Никто не понял, в чем Невилль увидел проявление трусости, и зачем он требовал, чтобы русские в глубокой тьме под дождем бродили по лесу, если лошади всегда возвращались сами.
По суше в Москву можно было попасть не только с запада, но и с востока. Столбовой караванный тракт из Московии в Китай обеспечивал относительную безопасность проезжающих. Робинзон Крузо, чье захватывавшее дух читателей путешествие вдохновенно описал Даниель Дефо[24]

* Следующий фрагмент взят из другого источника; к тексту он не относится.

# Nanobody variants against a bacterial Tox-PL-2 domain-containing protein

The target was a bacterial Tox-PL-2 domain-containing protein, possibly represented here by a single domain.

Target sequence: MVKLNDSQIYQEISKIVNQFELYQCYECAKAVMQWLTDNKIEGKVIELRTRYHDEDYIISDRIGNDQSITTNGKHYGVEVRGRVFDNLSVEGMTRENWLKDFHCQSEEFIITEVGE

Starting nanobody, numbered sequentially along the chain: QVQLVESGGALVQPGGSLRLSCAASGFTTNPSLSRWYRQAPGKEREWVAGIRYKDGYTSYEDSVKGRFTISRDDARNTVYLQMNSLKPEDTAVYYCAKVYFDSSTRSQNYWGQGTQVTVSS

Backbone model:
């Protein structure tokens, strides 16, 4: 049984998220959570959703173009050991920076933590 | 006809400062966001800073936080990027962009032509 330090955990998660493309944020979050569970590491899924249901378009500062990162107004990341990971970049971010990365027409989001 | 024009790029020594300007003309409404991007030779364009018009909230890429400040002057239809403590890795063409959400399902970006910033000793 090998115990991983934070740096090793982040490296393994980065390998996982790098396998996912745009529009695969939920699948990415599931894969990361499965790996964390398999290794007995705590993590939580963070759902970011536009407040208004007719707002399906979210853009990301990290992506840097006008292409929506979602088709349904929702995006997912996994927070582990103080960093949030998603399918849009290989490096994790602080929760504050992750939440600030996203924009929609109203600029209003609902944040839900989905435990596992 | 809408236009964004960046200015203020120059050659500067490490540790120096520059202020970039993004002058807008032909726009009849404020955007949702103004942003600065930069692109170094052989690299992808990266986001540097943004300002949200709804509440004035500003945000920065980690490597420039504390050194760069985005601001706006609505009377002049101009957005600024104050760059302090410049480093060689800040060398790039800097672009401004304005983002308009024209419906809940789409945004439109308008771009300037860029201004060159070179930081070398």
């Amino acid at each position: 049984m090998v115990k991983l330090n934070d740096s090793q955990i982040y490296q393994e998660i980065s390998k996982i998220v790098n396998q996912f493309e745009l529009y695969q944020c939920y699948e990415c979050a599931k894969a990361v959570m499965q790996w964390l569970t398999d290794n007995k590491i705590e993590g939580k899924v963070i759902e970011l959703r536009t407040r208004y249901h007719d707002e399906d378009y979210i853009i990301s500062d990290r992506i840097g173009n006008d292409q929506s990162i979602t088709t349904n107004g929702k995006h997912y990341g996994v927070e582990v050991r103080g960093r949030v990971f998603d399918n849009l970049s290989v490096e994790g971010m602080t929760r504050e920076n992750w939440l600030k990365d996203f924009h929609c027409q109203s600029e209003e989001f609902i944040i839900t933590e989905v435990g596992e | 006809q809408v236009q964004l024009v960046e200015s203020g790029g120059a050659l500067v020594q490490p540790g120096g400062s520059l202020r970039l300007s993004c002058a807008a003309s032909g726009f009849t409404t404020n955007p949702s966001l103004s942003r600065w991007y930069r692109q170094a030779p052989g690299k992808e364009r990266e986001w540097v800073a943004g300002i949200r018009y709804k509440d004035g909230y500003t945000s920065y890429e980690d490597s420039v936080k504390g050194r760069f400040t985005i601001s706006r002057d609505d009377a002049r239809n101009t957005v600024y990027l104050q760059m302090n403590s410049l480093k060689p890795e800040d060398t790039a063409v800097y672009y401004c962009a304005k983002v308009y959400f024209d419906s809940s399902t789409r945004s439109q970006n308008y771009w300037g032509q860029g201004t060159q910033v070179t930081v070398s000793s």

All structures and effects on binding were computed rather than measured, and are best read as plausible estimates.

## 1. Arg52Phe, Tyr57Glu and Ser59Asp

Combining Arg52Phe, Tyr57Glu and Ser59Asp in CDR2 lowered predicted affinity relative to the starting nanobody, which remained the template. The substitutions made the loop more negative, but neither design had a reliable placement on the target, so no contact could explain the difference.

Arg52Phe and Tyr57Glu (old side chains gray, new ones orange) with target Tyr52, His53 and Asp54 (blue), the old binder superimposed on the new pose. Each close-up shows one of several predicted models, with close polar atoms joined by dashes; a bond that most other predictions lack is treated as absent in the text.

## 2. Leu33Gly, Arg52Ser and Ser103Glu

, рассказывал, как он из Китая пробирался на родину, в Англию, через бескрайнюю Россию:«Не прожили мы и недели в Пекине, как мой компаньон оповестил меня, что ему рассказали, будто в город прибыл караван московских и польских купцов, и что скоро, через четыре или пять недель, они собираются вернуться домой, в Московию, сухим путем. Признаю, что я был очень удивлен этой хорошей новостью, и какое-то время даже не мог найти сил, чтобы говорить; но наконец обратился к нему:
— Как вы об этом узнали? Уверены ли вы в том, что это правда?
— Да, — ответил он, — этим утром я встретил на улице своего старого знакомого, армянина, который входит в их число. Он прибыл из Астрахани и собирался идти в Тонкий, где я прежде знавал его. Но он изменил свое решение и теперь думает идти с караваном в Москву и затем вниз по Волге до Астрахани.